(Dataset excerpts)
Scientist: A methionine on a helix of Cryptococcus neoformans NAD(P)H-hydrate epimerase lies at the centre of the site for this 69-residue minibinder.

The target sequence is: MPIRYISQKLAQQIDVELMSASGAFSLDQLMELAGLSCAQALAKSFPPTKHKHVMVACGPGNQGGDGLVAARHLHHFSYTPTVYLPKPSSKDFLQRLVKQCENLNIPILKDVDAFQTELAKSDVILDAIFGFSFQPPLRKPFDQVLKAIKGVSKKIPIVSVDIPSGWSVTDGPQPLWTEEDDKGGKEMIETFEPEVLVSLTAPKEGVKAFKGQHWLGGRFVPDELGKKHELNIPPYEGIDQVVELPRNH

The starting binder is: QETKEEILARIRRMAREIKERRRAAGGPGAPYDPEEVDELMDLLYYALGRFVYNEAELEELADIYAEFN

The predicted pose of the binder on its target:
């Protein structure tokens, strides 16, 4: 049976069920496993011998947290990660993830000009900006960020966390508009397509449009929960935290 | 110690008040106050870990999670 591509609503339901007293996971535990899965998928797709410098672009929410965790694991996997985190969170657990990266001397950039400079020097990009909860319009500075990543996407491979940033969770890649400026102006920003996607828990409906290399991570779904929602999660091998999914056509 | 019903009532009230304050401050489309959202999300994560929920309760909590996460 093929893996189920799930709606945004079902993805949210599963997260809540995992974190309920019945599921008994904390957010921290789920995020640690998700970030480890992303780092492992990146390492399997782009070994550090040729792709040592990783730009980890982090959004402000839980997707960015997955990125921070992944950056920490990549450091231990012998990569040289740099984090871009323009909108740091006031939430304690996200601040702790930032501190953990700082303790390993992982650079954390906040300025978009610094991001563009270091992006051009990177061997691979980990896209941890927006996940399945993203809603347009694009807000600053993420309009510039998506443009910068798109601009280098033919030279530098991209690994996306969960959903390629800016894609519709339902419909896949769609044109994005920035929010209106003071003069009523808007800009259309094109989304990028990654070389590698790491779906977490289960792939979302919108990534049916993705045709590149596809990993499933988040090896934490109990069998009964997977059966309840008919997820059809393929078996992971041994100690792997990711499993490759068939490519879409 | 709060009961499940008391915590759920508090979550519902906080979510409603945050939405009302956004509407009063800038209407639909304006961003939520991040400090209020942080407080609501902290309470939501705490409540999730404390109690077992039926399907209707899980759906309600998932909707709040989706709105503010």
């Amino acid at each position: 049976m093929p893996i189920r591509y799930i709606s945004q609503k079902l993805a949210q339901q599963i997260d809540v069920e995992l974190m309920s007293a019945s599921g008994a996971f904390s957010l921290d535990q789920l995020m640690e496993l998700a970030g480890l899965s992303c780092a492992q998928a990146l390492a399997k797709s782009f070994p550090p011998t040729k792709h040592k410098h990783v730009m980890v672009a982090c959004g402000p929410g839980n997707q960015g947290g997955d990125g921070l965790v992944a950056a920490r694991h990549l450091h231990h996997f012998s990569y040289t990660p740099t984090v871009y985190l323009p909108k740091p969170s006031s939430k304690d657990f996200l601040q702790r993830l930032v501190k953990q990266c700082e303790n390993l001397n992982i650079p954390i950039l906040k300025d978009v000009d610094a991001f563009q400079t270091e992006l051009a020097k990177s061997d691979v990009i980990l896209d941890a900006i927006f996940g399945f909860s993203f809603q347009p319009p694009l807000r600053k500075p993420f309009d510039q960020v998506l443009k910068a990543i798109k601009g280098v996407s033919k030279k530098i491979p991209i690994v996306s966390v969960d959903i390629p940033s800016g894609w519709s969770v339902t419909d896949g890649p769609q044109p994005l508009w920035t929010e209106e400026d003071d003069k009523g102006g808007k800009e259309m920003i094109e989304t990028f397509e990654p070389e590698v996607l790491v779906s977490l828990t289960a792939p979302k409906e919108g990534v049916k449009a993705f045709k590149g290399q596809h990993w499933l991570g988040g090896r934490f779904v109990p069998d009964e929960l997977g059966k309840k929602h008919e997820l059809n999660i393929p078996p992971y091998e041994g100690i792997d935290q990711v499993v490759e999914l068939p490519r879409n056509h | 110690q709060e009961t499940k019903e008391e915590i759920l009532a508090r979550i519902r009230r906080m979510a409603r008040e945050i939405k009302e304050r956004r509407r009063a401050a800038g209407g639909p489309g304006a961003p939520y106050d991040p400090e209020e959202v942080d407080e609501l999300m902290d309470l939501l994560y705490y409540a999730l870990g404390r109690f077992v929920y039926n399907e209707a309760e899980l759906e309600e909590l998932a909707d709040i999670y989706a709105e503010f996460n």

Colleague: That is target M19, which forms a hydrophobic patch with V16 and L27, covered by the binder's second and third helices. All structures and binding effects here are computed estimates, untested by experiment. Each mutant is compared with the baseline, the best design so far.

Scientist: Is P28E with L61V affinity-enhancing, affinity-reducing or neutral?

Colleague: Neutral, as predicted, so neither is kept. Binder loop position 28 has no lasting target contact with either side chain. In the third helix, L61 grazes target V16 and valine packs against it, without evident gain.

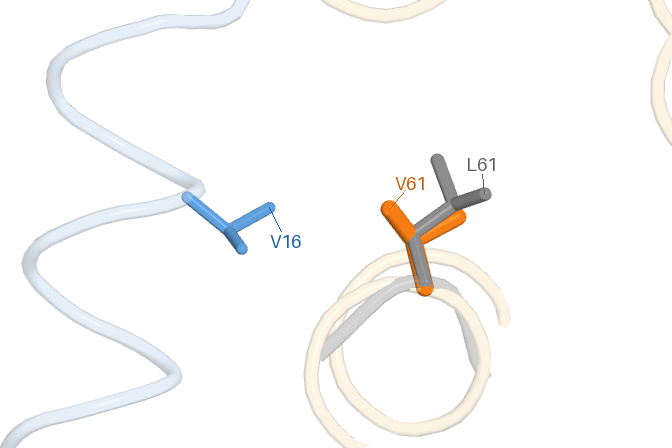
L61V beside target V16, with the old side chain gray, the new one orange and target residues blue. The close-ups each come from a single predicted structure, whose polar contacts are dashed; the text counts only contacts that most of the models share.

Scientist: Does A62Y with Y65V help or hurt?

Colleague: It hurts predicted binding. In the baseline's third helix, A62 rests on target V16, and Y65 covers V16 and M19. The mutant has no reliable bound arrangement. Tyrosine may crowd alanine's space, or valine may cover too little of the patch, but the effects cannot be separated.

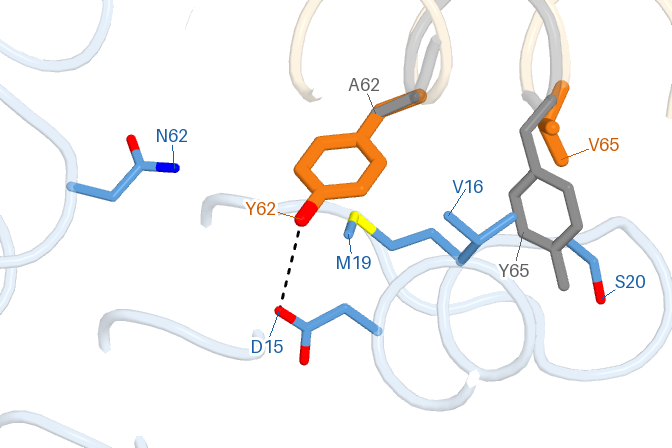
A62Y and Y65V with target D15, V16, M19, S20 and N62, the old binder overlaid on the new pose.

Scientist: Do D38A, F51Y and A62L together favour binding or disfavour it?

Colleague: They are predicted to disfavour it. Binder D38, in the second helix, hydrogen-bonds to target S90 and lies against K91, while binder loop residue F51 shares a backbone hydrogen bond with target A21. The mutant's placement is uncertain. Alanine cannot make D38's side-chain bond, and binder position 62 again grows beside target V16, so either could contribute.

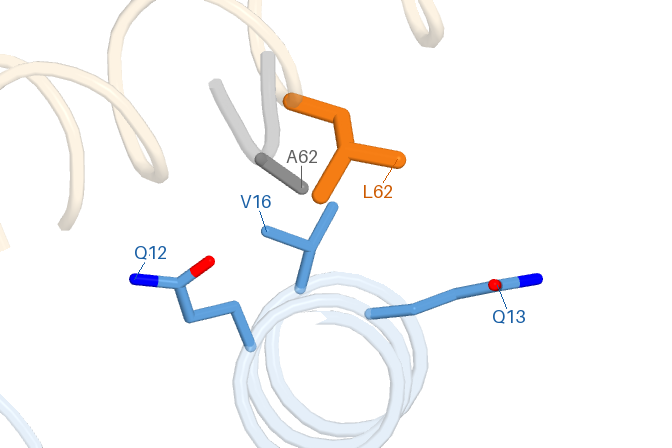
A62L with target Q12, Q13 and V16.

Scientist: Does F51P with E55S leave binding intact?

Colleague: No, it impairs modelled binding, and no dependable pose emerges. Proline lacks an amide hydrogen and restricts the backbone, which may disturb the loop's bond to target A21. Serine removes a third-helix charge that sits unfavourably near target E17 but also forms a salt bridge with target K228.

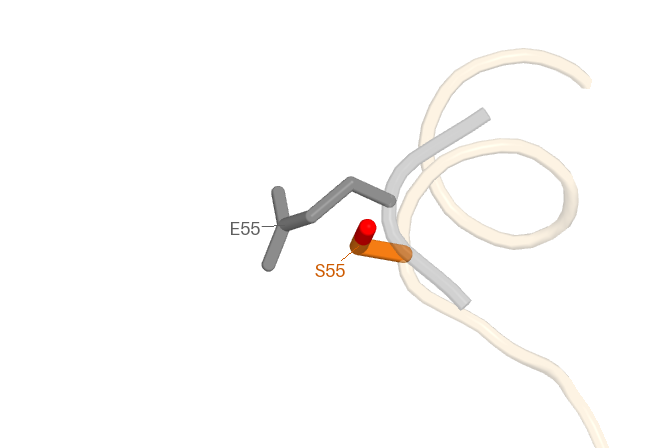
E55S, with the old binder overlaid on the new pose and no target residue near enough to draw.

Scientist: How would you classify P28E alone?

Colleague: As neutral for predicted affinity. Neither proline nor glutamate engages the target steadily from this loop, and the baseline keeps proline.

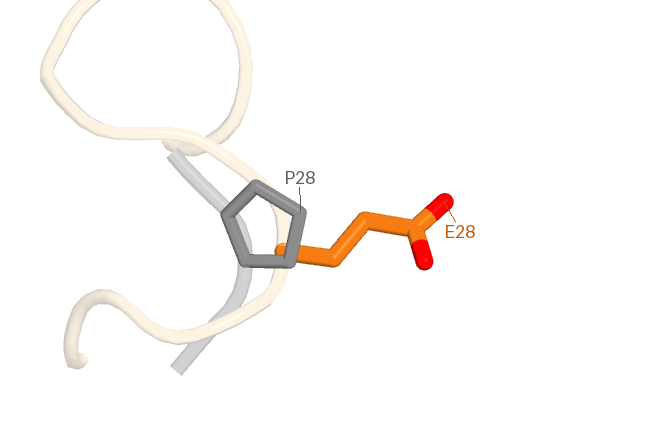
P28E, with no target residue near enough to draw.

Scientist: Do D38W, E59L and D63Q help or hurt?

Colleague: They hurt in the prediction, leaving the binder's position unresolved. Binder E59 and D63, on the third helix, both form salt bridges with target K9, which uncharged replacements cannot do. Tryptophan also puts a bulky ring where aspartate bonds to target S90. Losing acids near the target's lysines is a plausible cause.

Brief: Lines from the one above containing "Scientist: Is P28E" down to the one containing "Colleague: It hurts" should be transcribed exactly, with both ends kept and no pictures.

Written answer:
Scientist: Is P28E with L61V affinity-enhancing, affinity-reducing or neutral?

Colleague: Neutral, as predicted, so neither is kept. Binder loop position 28 has no lasting target contact with either side chain. In the third helix, L61 grazes target V16 and valine packs against it, without evident gain.

L61V beside target V16, with the old side chain gray, the new one orange and target residues blue. The close-ups each come from a single predicted structure, whose polar contacts are dashed; the text counts only contacts that most of the models share.

Scientist: Does A62Y with Y65V help or hurt?

Colleague: It hurts predicted binding. In the baseline's third helix, A62 rests on target V16, and Y65 covers V16 and M19. The mutant has no reliable bound arrangement. Tyrosine may crowd alanine's space, or valine may cover too little of the patch, but the effects cannot be separated.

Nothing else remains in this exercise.